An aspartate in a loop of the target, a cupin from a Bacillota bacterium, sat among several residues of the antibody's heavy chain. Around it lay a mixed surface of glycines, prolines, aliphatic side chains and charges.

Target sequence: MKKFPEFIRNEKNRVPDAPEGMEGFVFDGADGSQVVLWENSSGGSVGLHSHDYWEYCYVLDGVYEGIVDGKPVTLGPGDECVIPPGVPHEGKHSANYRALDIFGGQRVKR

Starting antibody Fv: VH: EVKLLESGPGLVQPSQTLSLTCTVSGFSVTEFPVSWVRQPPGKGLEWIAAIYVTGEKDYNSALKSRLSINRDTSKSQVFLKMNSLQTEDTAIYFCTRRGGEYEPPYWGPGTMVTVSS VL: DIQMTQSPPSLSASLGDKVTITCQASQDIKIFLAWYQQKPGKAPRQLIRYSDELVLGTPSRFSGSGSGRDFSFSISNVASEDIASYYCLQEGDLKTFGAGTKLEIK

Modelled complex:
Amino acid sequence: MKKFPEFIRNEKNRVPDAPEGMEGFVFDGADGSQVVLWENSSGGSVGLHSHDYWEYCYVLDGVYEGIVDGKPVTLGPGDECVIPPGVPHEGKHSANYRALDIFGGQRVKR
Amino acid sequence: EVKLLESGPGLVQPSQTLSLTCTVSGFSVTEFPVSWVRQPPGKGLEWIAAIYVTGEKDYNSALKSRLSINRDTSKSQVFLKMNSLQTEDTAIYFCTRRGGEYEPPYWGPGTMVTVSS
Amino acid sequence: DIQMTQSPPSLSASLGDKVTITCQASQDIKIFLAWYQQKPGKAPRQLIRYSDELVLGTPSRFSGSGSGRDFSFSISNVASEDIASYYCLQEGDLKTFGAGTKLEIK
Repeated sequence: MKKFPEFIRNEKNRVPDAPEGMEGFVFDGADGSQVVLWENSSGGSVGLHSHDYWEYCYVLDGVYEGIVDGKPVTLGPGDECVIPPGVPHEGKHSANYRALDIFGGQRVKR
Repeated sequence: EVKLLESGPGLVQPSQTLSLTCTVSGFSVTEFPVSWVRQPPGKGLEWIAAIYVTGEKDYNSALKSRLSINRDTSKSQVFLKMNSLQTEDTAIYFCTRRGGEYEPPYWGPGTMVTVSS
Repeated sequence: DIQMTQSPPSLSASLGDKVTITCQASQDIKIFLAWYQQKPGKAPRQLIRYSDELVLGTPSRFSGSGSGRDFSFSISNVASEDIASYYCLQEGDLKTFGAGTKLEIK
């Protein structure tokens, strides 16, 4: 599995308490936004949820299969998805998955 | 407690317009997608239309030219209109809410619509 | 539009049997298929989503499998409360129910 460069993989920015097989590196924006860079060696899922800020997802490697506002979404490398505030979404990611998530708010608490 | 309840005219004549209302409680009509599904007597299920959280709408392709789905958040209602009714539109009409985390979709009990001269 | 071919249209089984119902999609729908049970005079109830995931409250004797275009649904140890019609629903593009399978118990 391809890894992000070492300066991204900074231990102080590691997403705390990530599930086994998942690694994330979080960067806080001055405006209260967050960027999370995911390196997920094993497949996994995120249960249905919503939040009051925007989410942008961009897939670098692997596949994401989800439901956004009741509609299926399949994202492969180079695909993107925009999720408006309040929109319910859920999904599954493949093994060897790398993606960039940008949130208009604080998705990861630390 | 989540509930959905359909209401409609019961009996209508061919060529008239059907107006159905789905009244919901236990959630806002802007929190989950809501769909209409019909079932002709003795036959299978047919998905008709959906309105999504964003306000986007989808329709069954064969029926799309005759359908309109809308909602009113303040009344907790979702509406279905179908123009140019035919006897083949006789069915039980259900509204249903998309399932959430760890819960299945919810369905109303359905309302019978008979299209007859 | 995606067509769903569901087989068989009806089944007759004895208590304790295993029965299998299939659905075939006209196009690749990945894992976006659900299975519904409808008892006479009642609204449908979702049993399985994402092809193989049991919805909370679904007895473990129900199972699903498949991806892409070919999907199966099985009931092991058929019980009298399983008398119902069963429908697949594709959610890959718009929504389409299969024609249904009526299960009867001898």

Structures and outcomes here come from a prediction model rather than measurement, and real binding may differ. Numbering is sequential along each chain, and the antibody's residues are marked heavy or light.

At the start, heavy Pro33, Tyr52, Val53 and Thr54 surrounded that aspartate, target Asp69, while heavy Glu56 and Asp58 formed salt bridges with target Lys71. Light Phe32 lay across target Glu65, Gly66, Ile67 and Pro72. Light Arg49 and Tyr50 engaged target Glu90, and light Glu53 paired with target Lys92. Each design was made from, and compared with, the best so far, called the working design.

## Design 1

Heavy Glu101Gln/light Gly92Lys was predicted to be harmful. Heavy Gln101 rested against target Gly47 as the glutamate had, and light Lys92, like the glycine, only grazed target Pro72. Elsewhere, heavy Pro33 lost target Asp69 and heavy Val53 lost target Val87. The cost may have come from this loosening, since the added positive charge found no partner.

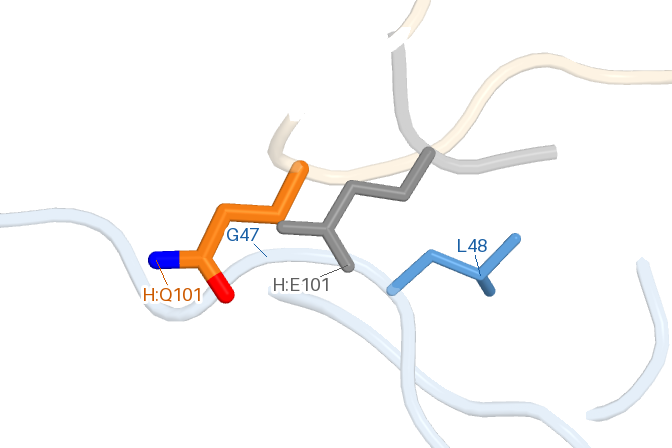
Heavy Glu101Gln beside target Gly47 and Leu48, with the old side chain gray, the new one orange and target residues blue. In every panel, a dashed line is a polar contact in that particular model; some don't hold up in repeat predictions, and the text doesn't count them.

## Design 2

* * *

**Work instruction:** Write out, please, only the lines from the one with "Heavy Glu101Gln beside" through the last line above, both included and unchanged.

**Written answer:**
Heavy Glu101Gln beside target Gly47 and Leu48, with the old side chain gray, the new one orange and target residues blue. In every panel, a dashed line is a polar contact in that particular model; some don't hold up in repeat predictions, and the text doesn't count them.

## Design 2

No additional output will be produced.